池寅却喜闻乐见,他确实不喜欢池砚,但比起池砚,他更加不喜池星,这就是他刚才为何没有替池星说话的原因。
而且,他也算是看清楚了,想要找池砚的麻烦,那必须得过了墨痕那一关,他是疯了才去招惹墨痕这一座杀神。
“池太子,不知你的想法如何?毕竟,我天启并没有适龄的公主。”皇帝只有两位公主,还都未成年,自然不可能联姻。
“皇上,寅看上了贵国的丞相之女,苏昙儿,不知,可否成全寅的一片真心。”
要说这件事,还真不是池寅编的,他还真就看上了这苏昙儿,就之前他来天启之时,与这苏昙儿有过几面之缘,自此就忘不掉了。
趁着这一次来天启,他对苏昙儿那是势在必得。
苏昙儿被池寅这一动作给吓着了,她怎么都没想到,这星月国的太子竟然看上了自己,不行,绝对不行,她是要嫁给墨痕的,决不能嫁给池寅。
“爹,我不要,爹。”苏昙儿扯着自己爹的袖子。
“皇上,昙儿一向顽劣,不服管教,怕是,当不得池太子的太子妃,还是,请池太子另谋良缘。”苏丞相急忙道,他也没想到,事情发展到这种地步。
“这,池太子,你看……”
“皇上,寅此次就是为苏小姐而来,若是娶不到苏小姐,寅誓不回国。

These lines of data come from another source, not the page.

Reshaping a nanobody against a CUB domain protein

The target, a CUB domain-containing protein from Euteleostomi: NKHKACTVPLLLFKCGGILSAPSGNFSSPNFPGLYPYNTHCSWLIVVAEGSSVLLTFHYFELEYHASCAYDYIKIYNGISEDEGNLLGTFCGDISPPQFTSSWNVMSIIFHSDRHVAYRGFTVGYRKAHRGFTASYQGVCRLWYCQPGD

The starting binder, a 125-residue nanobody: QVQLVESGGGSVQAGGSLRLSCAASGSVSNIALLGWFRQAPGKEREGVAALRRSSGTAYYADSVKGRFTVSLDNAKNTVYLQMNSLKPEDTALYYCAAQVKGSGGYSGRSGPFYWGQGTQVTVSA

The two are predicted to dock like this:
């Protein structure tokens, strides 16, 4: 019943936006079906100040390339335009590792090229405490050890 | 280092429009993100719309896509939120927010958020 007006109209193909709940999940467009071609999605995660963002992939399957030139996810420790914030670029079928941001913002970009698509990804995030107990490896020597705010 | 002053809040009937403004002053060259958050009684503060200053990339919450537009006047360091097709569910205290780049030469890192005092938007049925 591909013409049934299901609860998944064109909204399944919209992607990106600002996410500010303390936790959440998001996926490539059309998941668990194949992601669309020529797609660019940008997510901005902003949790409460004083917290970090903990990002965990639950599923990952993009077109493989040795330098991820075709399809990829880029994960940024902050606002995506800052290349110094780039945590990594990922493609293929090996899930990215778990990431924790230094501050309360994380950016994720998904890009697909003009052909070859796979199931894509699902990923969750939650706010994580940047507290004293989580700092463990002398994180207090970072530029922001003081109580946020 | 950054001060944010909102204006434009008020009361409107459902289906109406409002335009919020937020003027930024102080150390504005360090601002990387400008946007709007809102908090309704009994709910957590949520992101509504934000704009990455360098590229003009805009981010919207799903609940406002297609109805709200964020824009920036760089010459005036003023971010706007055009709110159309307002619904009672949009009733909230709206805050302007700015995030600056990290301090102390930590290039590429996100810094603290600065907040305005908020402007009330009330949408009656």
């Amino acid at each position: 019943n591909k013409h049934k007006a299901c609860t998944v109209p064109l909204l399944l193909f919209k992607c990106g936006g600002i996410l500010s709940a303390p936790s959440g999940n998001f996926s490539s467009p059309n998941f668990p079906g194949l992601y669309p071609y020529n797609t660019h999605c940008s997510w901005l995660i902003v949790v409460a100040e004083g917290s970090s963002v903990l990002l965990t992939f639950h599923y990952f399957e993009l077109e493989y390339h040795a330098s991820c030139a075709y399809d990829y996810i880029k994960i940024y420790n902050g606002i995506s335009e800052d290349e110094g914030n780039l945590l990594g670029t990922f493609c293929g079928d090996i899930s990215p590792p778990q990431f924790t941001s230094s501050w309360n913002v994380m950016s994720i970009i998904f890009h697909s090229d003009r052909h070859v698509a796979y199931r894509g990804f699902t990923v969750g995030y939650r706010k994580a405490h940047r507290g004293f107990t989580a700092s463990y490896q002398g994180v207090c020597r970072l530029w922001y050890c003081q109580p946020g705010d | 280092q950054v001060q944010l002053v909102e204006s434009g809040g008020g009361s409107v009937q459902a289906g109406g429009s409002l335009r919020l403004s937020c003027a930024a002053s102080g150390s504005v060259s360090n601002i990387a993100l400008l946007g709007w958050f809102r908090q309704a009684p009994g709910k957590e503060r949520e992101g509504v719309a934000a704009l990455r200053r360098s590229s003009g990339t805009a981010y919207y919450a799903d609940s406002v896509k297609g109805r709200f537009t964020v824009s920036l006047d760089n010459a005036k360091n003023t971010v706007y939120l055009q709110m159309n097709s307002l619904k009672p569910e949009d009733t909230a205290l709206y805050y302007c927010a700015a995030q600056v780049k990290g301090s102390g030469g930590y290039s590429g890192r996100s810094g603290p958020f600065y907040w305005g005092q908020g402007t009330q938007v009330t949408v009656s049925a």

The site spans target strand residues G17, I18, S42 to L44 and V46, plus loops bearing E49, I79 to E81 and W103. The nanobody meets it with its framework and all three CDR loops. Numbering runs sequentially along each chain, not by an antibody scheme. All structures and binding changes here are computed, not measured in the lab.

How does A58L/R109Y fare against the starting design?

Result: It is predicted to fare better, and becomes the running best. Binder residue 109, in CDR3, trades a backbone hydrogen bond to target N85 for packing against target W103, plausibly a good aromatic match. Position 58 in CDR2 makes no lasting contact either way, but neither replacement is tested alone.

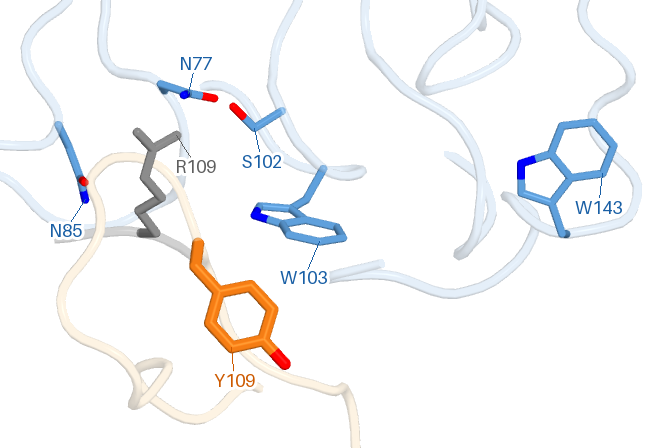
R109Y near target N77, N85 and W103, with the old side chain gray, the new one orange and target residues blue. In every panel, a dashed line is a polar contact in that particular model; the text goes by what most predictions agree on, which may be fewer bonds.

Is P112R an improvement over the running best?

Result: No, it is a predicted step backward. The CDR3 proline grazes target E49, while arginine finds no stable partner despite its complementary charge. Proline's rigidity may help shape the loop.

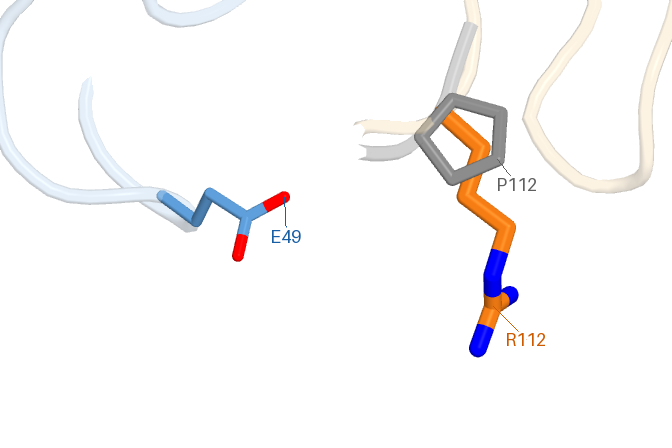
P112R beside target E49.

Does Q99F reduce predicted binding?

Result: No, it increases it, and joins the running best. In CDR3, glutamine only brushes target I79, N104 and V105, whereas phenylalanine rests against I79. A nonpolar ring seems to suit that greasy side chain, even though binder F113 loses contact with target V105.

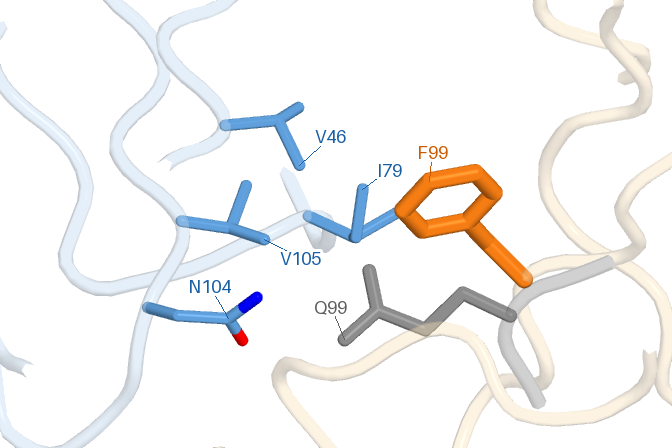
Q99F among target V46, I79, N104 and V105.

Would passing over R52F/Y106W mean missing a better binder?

”池寅想得到一样东西,他是一定要得到的。
无论是皇上,还是苏丞相,都能看出,池寅是认真的。
可苏昙儿不愿意,她喜欢的,一直是墨痕。
“战王殿下,您替昙儿说句话,好不好?”苏昙儿此刻只能将希望寄于墨痕身上,她希望墨痕能替自己说话,能将自己留下来。
池寅听见苏昙儿这话,眉头皱了皱,他不愿与墨痕对上,可若墨痕插手,他恐怕是娶不到苏昙儿了。
墨痕瞟了苏昙儿一眼,缓缓道:“苏小姐与池太子,郎才女貌,天作之合,实乃良配。不过,你们之事与本王何干,此时当由你们自己做主。”
池寅从墨痕口中得知了消息,他不会干涉他与苏昙儿之事,这,他就放心了。
至于苏昙儿,脸色早已惨白,眼眶红红的,看着墨痕,欲言又止。
他怎么可以如此狠心,星月国山高水远,她若嫁过去,就再也见不到墨痕了,难道墨痕就没有一点,哪怕一点在乎她吗?她那么喜欢他,她一直在等他,他怎么可以,就这么将自己,推得远远的。
“战王殿下,我,你难道不知道,臣女的心意吗?你我从小一起长大,我……”
“苏小姐,慎言。你不过是与本王在一家书院里读过书,本王每天与你说话不超过三句,更是在很小之时跑去了战场,请你不要诋毁本王的名誉。
本王的与砚砚乃天定的姻缘,这是谁都无法改变的事实,谁都别想取代,砚砚在本王心中的位置。”
墨痕冷漠地看着苏昙儿,眼神中冰冷得没有一丝温度。
苏昙儿不甘心,看着池砚,道:“他就是一男人!他无法给你留下后代,他凭什么!”
“就凭他是砚砚,就凭本王喜欢他!苏昙儿,别以为你是丞相之女,本王就不会对你动手,谁若敢动本王的砚砚,本王势必将他挫骨扬灰!”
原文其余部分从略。